Merrimack County Attorney Scott Murray, whose office prosecuted the case, said Friday that he believes the most recent deal offered to the 20-year-old Labrie called for a 30-day sentence.
Labrie's lawyer, J.W. Carney Jr., said he wouldn't characterize the sentence as harsh when compared to state prison, and he defended Labrie's rejection of prior plea deals negotiated by a succession of lawyers.
"One of the reasons Owen changed counsel is he wanted to make his own decision on what was best for him," Carney said.
Andrew Cotrupi, a Hampton defense attorney not involved in the case, said, "Clearly, in hindsight, that was a mistake."
The girl, in a videotaped victim-impact statement played in court Thursday, spoke of how depressed she was after Labrie rejected the deals that would have kept her off the witness stand during trial.
"That really pushed me down and led me to believe I didn't deserve to live," said the girl, who turned 17 this week. Labrie was 18 when the assault occurred May 30, 2014, at St. Paul's School in Concord.
Labrie's case revealed a seamier side of the 159-year-old prep school that boasts Nobel laureates, Pulitzer Prize winners and Secretary of State John Kerry among its alumni. Prosecutors say Labrie's assault was committed as part of a practice at the school called Senior Salute, a competition of conquest in which some seniors attempt to have sex with underclassmen.
At sentencing, Merrimack County Superior Court Judge Larry Smukler shot down Labrie's assertion that the sex was consensual, calling the once-aspiring divinity student "a very good liar."
Lyn Schollett, executive director of the New Hampshire Coalition Against Domestic and Sexual Violence, said that debunking of the consensual sex defense was an important signal to others.
"Although no amount of time can make up for the harm that has been done to this victim and her family, knowing that Owen Labrie is being held accountable for what he did is a small consolation to the victim's family, countless other victims and our community," Schollett said.
Cotrupi said the sentence was fair.
"Anyone who's been to county jail knows it's not pleasant. He will hate it and he will likely be victimized, but not nearly to the extent of state prison," Cotrupi said.
David Ruoff, a defense lawyer and former prosecutor not involved in the case, said he wasn't surprised by the one-year sentence and called sex offender registration for life "pretty onerous." While Labrie can petition to have his name removed from the public registry 15 years after he finishes his sentence, he still remains on a list that can be checked by police as part of, for example, a background check.

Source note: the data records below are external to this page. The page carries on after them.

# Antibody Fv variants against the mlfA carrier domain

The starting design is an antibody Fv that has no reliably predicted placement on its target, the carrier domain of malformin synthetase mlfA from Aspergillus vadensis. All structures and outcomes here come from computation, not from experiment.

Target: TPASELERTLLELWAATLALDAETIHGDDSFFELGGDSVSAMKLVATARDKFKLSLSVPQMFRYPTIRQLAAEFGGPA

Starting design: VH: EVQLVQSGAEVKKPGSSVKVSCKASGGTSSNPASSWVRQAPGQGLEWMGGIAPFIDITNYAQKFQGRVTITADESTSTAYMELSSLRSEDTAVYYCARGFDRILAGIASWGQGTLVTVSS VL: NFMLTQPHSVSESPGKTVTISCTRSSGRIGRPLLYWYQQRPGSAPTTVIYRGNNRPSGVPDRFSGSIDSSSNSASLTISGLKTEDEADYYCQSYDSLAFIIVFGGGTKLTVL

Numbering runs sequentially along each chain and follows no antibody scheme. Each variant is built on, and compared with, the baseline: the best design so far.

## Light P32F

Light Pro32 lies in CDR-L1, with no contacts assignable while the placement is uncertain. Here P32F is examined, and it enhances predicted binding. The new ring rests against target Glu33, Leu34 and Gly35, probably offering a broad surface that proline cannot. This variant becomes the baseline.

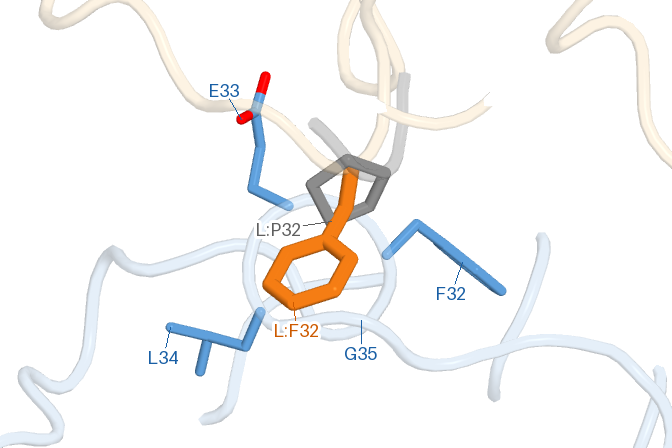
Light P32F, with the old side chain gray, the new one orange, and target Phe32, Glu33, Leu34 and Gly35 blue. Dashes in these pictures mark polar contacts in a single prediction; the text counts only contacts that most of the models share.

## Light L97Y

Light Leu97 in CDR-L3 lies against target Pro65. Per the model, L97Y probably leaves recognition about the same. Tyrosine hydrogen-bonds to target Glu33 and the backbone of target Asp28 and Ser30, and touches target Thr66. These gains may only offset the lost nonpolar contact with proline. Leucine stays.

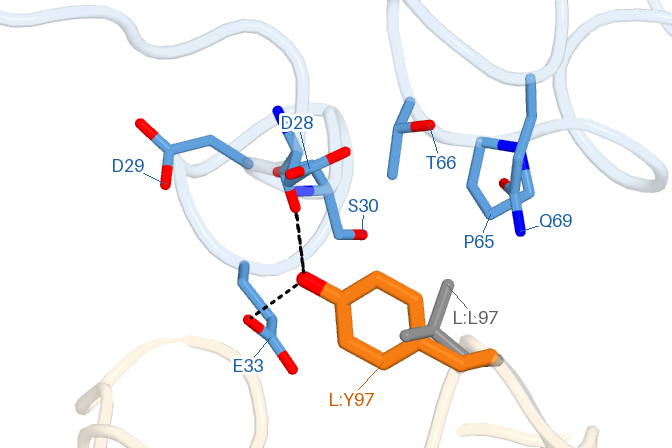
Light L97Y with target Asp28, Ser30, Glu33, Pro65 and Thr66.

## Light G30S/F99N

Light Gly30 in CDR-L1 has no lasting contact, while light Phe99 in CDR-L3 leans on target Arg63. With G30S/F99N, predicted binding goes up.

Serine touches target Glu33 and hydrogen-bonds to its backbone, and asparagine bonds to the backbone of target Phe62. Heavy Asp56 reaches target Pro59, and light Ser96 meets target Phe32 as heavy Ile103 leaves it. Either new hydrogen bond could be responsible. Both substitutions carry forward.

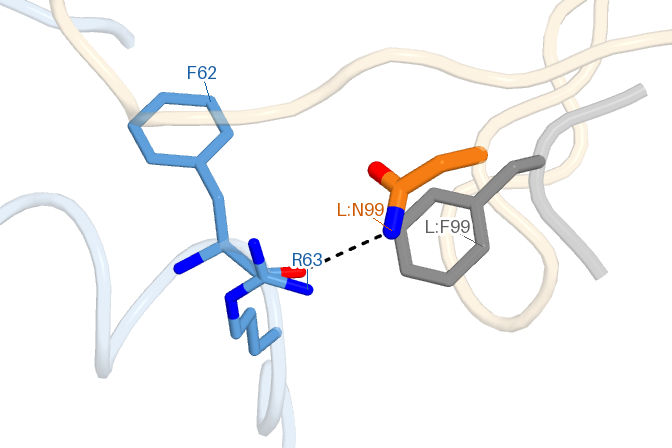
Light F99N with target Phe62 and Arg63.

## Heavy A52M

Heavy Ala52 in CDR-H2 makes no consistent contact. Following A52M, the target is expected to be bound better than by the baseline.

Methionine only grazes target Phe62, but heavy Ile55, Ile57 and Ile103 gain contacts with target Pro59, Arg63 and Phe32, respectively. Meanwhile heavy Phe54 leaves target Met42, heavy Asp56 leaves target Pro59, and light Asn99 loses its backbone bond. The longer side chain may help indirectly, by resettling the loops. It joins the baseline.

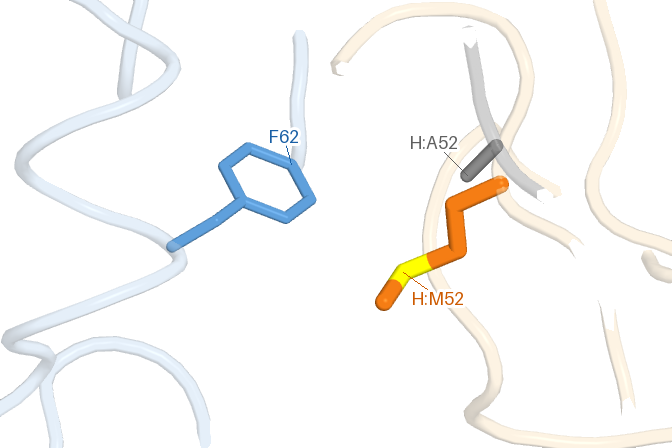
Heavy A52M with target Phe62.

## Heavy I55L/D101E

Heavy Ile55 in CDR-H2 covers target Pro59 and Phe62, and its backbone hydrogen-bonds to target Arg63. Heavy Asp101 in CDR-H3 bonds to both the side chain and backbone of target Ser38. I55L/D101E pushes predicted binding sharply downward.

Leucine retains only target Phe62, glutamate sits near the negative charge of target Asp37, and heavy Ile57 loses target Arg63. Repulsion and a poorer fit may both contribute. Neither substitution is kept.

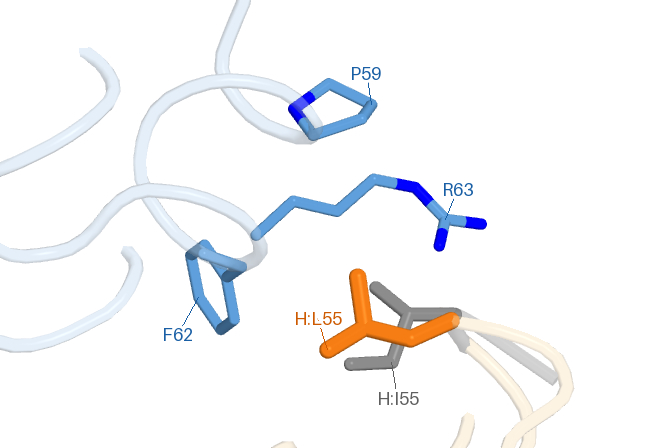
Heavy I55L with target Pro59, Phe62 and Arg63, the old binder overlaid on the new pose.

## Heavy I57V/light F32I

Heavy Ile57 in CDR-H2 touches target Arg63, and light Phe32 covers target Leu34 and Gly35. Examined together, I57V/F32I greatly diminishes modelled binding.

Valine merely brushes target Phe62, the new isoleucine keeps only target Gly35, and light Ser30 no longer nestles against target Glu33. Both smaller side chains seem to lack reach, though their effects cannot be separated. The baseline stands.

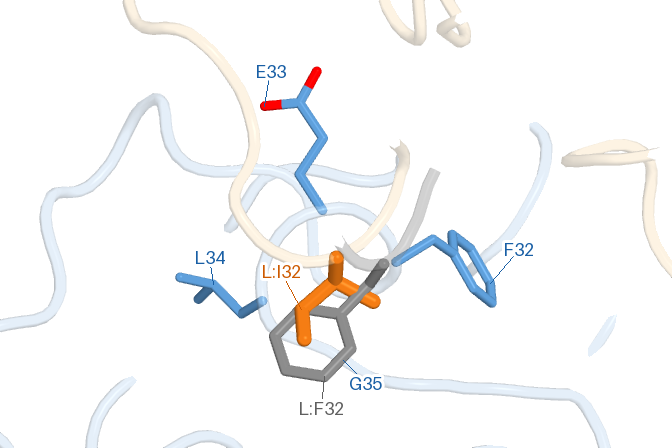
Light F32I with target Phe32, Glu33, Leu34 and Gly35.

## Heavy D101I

"You have to register every three months," Ruoff said. "You have to give them all of your screen names, all of your email addresses. There are places you can't live."

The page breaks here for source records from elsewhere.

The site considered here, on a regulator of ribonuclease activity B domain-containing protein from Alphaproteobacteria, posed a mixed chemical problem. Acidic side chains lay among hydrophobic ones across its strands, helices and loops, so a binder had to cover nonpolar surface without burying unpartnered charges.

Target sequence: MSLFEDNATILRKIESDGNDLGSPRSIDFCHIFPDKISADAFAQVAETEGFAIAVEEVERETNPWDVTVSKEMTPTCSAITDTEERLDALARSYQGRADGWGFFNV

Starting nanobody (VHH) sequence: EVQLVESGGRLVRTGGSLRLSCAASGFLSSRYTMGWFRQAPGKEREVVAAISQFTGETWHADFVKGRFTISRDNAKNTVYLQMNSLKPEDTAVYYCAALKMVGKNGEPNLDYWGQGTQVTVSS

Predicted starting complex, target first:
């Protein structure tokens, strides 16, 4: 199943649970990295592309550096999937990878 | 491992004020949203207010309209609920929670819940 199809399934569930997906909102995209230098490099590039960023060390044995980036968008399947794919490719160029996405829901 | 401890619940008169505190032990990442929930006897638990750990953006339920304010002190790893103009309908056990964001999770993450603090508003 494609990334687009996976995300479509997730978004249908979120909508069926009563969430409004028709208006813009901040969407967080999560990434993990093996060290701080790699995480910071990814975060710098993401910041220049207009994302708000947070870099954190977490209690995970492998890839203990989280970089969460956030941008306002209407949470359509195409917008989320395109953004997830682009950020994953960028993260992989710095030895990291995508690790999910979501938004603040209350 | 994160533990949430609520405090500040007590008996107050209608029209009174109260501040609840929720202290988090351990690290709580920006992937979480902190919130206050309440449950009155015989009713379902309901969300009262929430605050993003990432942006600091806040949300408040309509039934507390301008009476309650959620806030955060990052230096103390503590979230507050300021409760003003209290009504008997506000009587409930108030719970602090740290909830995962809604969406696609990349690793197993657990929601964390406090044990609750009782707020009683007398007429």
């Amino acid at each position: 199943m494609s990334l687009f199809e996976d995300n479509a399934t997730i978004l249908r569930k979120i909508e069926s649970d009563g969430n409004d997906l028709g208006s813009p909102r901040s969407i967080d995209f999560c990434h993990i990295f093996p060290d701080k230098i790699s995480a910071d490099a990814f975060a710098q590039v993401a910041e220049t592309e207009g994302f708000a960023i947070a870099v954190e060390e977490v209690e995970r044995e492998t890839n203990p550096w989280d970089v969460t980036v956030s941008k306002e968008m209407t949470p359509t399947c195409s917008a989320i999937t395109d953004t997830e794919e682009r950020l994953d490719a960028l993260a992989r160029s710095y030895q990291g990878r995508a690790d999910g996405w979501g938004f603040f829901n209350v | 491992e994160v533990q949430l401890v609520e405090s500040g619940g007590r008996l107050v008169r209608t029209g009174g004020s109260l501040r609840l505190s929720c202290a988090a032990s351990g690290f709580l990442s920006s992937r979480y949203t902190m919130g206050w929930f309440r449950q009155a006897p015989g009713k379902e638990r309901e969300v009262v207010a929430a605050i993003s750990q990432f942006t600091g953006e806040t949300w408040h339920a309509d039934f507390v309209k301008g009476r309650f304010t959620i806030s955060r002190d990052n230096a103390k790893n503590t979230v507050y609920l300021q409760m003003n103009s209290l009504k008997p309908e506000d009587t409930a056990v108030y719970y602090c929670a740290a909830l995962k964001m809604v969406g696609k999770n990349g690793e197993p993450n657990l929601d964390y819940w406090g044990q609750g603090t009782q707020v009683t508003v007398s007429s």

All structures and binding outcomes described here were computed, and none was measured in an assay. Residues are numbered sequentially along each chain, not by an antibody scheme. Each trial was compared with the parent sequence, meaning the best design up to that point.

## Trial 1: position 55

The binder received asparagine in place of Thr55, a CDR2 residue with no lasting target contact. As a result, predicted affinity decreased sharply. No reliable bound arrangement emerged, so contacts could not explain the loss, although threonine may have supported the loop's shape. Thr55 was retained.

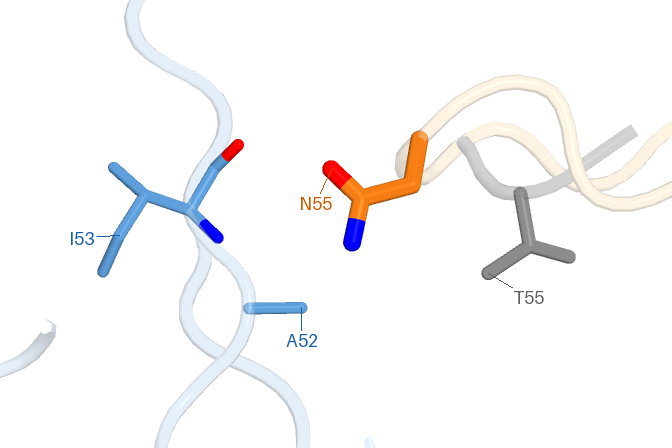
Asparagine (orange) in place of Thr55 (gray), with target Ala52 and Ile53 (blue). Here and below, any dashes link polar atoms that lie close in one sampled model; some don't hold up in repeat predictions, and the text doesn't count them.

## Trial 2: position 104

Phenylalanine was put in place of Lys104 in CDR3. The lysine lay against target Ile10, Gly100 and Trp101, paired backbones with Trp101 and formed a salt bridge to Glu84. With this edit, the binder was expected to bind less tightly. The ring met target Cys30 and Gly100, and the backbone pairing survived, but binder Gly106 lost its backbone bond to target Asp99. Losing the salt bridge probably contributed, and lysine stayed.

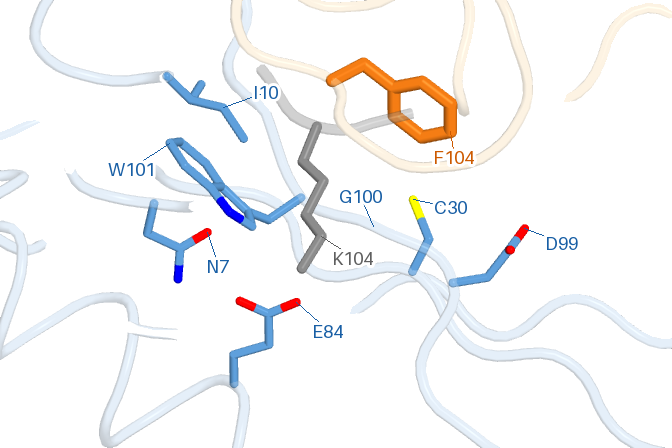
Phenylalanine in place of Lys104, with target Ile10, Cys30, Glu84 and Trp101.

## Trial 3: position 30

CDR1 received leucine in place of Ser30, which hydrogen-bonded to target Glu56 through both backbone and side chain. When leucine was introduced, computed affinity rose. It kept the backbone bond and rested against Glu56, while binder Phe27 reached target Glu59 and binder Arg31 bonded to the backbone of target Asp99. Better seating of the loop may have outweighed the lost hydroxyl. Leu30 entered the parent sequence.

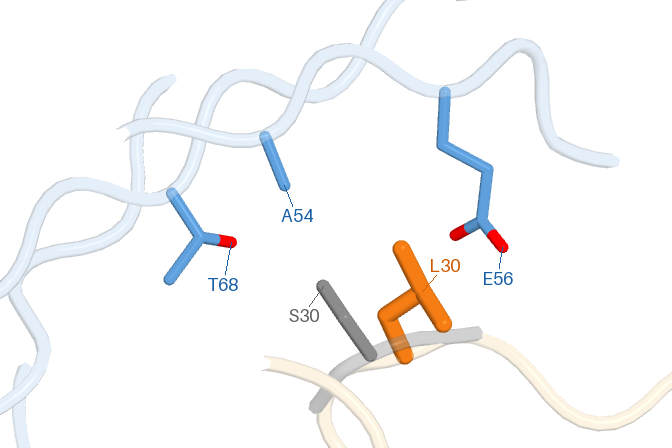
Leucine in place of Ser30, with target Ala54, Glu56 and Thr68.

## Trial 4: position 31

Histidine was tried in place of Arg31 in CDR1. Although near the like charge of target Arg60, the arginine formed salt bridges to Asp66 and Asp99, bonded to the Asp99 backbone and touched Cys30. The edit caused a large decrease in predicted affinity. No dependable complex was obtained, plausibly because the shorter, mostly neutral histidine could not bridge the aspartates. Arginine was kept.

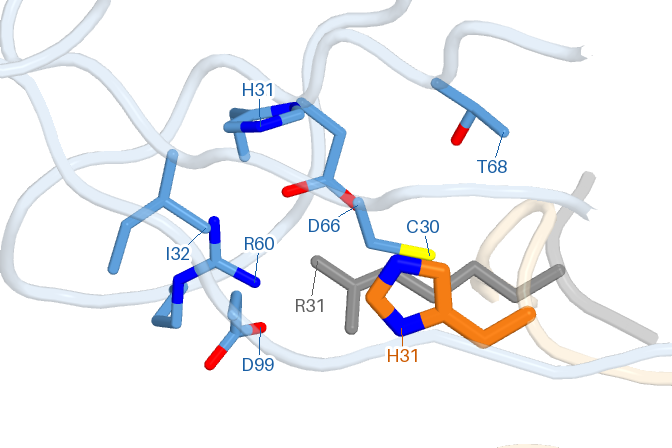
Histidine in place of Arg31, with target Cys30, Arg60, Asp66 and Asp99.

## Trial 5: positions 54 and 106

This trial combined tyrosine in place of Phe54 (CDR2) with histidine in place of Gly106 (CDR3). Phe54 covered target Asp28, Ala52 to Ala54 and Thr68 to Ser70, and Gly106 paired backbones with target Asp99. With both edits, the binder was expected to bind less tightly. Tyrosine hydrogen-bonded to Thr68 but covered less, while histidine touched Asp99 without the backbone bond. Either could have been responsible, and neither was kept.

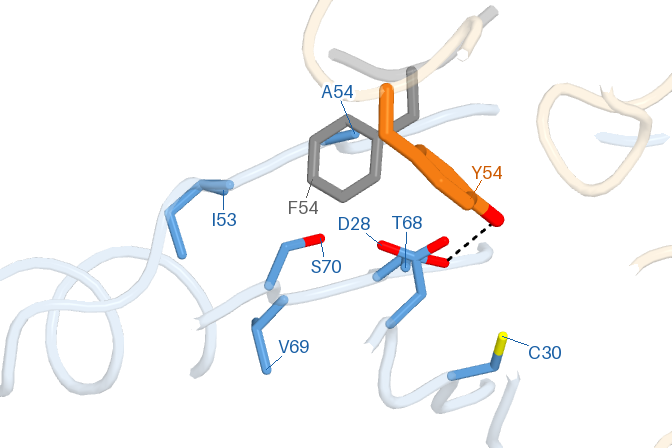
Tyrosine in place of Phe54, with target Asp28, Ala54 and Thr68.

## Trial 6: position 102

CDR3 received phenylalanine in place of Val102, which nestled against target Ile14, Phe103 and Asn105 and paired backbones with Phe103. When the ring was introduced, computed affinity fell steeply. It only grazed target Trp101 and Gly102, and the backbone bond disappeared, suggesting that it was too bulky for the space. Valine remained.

Prosecutors had recommended a sentence of 3 ½ to seven years that would have been suspended after Labrie completed the state prison's sex offender program. Ruoff said that recommendation wasn't as generous as it might sound.
"The judge knows that the program is a year-and-a-half long," Ruoff said. "It's a six-month wait to get into it. You're talking 2 1/2 years before he's eligible for release."
Prosecutors said in court Thursday that they are still investigating Labrie's deletion of nearly 200 Facebook messages and emails and that there is the possibility he could be charged with destroying evidence.
Labrie remains free on bail pending appeal.